Few compounds claimed in the patents have undergone a complete counter screen and for many, DMPK studies have yet to be performed limiting their effective use in animal xenograft and human studies. Here, the repurposed NSAIDs hold promise since they are anticipated to retain the properties of the parent drug from which they were derived [5,68].

Monofunctional AKR1C3 inhibitors are ultimately predicted to fail in the clinic due to the issue of drug resistance. However, they could be added to existing regimens, e.g. Abi or ENZ with the prospect of achieving a synergistic effect and more durable drug response. A starting point would be to add indomethacin to patients who progress on Abi or ENZ. Both Abi and ENZ resistance are likely to involve the overexpression of AKR1C3 as a component of drug resistance [24,25].

Mechanisms of drug resistance include AR gene amplification [69], the selection of AR mutants that make it ligand promiscuous [70,71], and the appearance of AR splice variants (AR-SV) that have lost their ligand binding domain and are constitutively active [72–74].

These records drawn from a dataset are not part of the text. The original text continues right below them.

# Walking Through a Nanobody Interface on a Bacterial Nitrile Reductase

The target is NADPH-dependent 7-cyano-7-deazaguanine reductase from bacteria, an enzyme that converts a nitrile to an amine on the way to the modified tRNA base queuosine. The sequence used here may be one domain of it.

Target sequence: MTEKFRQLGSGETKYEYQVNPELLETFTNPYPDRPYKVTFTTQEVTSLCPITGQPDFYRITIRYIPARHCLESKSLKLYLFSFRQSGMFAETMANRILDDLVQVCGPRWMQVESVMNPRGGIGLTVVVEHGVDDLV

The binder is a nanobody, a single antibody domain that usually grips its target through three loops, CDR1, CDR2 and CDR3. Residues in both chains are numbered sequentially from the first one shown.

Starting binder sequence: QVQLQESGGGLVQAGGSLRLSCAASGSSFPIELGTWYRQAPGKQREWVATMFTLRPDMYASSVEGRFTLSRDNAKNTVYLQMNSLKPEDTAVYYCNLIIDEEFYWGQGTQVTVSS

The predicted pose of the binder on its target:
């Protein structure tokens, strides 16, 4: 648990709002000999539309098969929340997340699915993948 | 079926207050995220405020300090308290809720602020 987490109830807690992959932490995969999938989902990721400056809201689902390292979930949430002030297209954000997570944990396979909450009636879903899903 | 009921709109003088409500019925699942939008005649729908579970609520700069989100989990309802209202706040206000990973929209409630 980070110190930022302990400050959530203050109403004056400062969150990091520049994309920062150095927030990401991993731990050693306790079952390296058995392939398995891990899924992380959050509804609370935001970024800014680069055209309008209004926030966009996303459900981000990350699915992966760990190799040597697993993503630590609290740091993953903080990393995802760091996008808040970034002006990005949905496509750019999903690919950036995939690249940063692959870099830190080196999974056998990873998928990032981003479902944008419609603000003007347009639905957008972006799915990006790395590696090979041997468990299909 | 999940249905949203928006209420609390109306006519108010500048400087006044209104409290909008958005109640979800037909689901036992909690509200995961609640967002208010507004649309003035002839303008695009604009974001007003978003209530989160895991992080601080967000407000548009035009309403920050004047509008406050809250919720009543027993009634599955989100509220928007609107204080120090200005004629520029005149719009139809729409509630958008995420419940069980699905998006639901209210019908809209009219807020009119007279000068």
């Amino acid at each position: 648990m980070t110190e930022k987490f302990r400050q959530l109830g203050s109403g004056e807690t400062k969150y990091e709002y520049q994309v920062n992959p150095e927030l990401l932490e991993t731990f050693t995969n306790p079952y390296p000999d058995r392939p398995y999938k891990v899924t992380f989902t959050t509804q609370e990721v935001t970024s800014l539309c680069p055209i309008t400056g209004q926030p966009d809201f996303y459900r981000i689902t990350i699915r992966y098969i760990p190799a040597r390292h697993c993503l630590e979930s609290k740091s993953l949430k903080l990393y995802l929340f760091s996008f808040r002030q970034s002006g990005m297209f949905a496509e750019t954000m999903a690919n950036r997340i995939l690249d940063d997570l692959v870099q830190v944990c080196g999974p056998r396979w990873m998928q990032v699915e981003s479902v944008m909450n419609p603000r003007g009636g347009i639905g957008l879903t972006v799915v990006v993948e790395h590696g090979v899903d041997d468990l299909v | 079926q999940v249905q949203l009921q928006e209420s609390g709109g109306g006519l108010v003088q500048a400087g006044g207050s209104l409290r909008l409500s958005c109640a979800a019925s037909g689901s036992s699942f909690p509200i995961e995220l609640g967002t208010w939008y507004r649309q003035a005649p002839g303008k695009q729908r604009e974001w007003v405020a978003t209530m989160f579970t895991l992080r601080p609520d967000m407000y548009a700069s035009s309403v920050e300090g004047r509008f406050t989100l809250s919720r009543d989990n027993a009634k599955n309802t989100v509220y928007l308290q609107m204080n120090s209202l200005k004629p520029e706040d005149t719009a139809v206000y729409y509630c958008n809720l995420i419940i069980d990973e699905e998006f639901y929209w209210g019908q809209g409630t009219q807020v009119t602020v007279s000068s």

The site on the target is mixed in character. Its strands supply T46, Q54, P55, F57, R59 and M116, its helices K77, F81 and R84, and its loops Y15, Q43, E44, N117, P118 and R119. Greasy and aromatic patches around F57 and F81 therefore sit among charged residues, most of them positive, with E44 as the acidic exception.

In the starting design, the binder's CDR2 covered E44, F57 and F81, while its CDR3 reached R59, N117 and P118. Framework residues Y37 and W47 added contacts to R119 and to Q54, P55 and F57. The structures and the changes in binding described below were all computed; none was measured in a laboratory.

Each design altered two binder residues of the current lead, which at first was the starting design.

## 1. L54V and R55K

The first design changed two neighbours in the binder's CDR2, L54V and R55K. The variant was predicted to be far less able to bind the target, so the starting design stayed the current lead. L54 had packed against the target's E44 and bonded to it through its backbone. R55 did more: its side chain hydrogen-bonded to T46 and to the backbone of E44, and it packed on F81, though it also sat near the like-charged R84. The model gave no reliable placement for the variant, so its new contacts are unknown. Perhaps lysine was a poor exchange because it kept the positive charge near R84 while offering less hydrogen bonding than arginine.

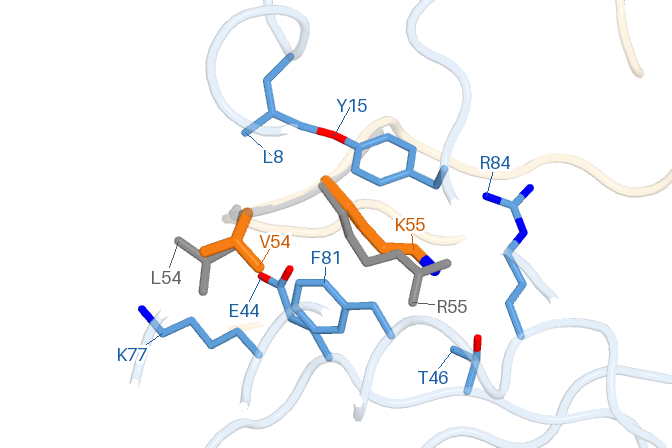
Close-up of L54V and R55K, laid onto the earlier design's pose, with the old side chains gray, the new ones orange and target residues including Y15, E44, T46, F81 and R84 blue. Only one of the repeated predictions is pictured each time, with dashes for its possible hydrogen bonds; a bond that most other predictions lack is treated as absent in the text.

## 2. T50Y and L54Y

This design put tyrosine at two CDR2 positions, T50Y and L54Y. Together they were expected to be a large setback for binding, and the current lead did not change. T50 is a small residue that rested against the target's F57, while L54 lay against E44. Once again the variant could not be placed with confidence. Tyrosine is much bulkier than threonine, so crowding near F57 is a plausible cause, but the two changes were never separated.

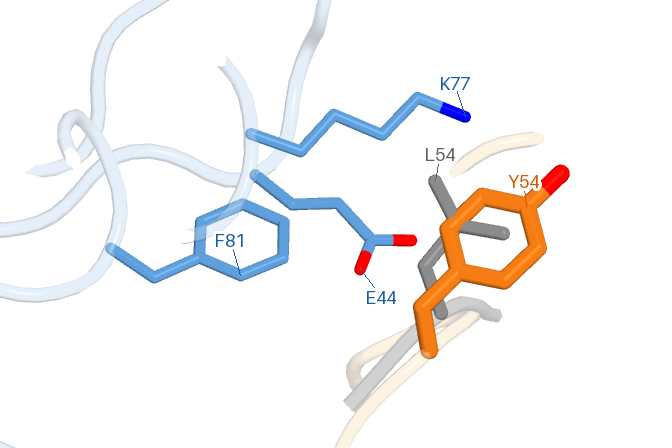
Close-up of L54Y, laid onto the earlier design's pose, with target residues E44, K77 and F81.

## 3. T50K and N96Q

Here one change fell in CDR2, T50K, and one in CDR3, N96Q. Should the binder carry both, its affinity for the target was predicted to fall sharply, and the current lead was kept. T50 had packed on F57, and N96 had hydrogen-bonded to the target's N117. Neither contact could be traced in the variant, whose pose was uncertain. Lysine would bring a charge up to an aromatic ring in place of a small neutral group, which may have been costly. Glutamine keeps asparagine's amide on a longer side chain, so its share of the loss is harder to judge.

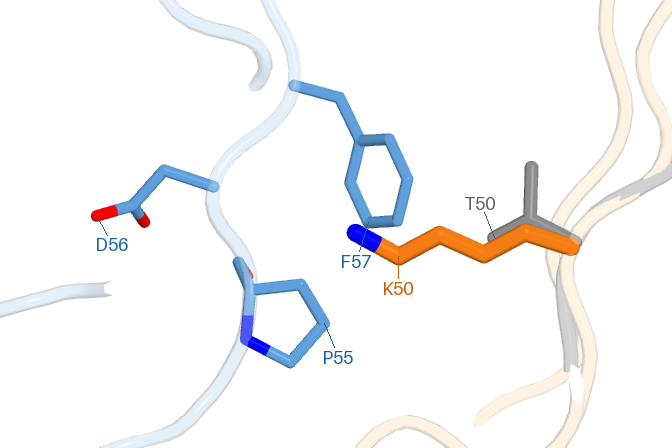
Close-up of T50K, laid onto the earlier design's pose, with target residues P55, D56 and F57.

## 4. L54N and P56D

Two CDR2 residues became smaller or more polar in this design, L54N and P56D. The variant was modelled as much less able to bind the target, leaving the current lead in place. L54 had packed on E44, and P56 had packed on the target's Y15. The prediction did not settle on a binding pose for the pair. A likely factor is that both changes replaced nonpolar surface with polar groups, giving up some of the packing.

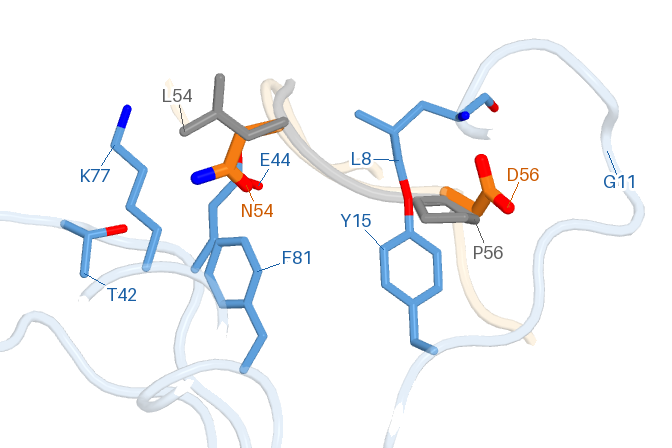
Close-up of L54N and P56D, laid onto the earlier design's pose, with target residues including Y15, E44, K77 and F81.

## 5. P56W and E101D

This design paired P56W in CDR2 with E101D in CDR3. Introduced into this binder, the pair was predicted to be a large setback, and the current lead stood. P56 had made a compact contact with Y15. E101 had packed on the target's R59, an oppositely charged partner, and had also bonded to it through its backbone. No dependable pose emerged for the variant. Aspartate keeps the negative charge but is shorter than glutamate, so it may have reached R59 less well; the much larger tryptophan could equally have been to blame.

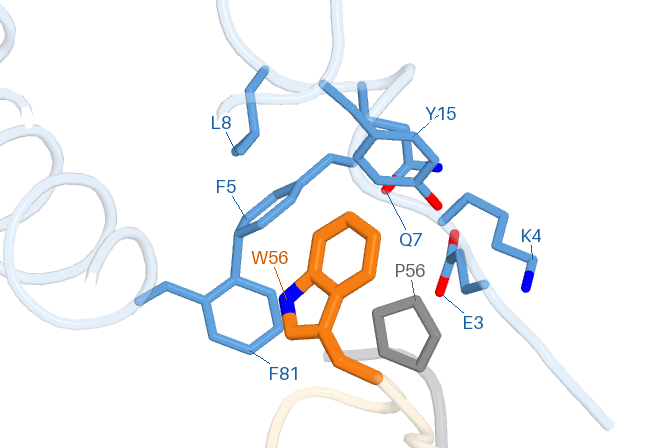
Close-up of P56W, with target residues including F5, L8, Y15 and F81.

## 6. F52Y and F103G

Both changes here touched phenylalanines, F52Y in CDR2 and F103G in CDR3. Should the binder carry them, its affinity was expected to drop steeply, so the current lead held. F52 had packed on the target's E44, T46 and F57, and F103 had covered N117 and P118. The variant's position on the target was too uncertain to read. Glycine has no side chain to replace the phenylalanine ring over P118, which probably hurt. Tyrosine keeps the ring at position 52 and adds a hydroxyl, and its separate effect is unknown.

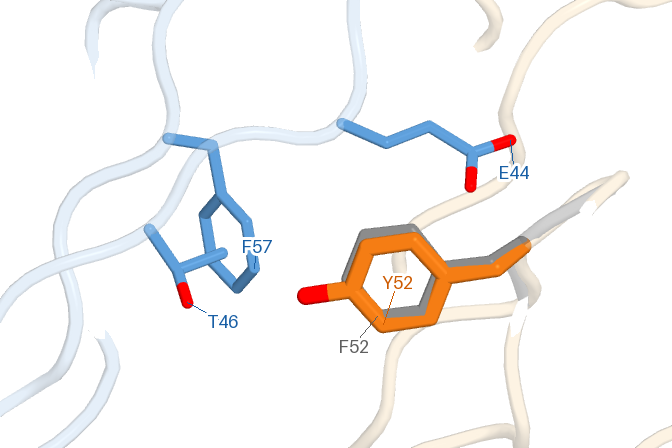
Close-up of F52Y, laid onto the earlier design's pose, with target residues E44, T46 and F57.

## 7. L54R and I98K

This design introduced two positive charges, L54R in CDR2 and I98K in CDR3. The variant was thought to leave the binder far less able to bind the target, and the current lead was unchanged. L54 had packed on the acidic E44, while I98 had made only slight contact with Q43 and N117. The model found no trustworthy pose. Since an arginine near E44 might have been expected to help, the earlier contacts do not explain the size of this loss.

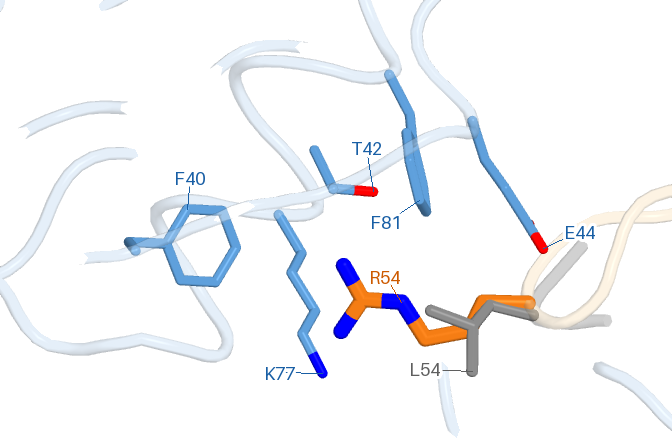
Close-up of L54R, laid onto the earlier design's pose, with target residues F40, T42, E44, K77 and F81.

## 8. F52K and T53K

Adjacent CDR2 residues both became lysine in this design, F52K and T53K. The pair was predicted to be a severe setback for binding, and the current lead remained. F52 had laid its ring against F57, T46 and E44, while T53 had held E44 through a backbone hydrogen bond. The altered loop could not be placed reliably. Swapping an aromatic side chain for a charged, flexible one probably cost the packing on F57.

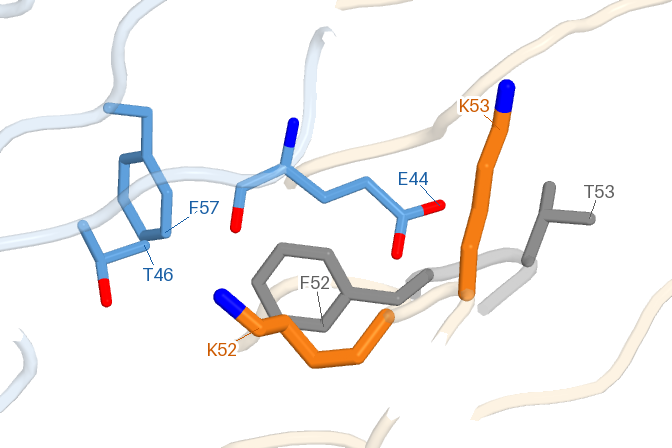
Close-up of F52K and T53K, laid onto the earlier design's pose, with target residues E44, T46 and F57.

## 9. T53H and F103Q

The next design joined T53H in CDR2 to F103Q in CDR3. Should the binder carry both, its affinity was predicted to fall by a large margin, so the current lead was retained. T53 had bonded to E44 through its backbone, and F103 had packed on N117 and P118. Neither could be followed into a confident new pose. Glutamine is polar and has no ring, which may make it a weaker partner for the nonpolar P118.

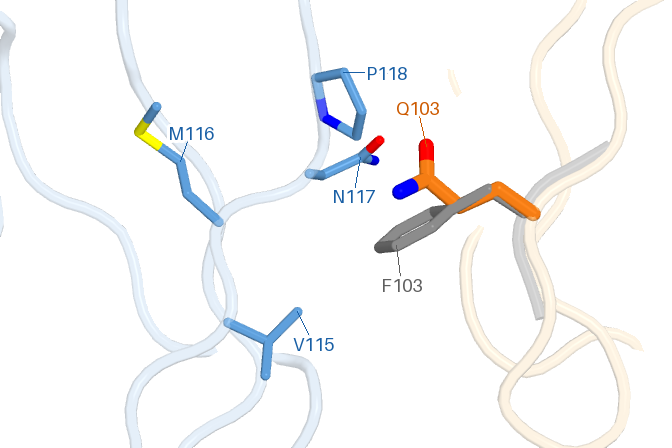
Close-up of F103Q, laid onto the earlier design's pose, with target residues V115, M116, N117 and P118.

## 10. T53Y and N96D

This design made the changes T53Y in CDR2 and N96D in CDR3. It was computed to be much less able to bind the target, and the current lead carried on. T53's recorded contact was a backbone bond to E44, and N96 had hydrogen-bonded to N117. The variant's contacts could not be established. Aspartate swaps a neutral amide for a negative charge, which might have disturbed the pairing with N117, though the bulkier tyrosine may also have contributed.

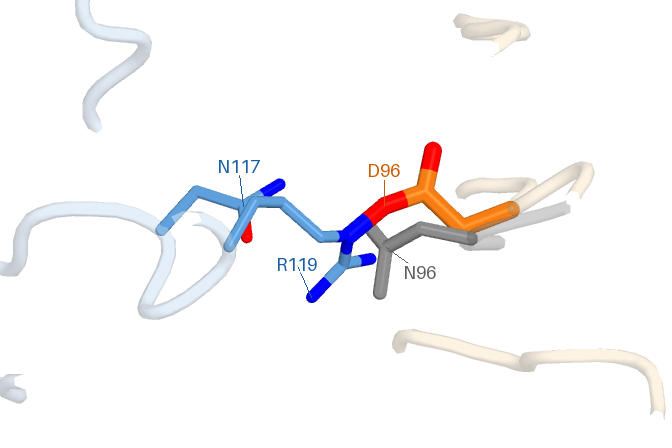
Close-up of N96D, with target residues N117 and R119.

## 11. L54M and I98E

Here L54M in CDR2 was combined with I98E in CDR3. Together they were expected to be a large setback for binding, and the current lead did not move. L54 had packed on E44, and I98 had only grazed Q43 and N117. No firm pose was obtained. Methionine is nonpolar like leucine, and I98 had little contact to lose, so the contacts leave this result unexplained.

The bifunctional AKR1C3 inhibitors, e.g. GTX-560 27, offers promise since it blocks the coactivator function of AKR1C3 on full-length AR (Table 2). Whether AKR1C3 can act as a coactivator of AR-SVs is unknown. The other bifunctional agent claimed is BMT4-158 28, which acts as a competitive inhibitor of AKR1C3 and as a direct acting AR antagonist, suggesting that single agents that target intra-tumoral androgen biosynthesis and AR signaling can be developed. Whether these single agents would be superior to a combination treatment of Abi plus prednisone plus ENZ remains to be determined.

Article highlights.

• AKR1C3 (type 5 17β-hydroxysteroid dehydrogenase/prostaglandin F2α synthase) is a drug target for hormonal and hormonal independent malignancies

• Nonsteroidal inhibitors, repurposed NSAIDs and steroid based inhibitors have been claimed in multiple patent applications

• Extensive steroidal-based inhibitors based on C3 and C17 substituted estrenes have been developed

• AKR1C3 inhibitors have progressed to clinical trials for castration resistant prostate cancer and acute myeloid leukemia with mixed success

• The majority of inhibitors require optimization for testing in animals and humans

This box summarizes key points contained in the article.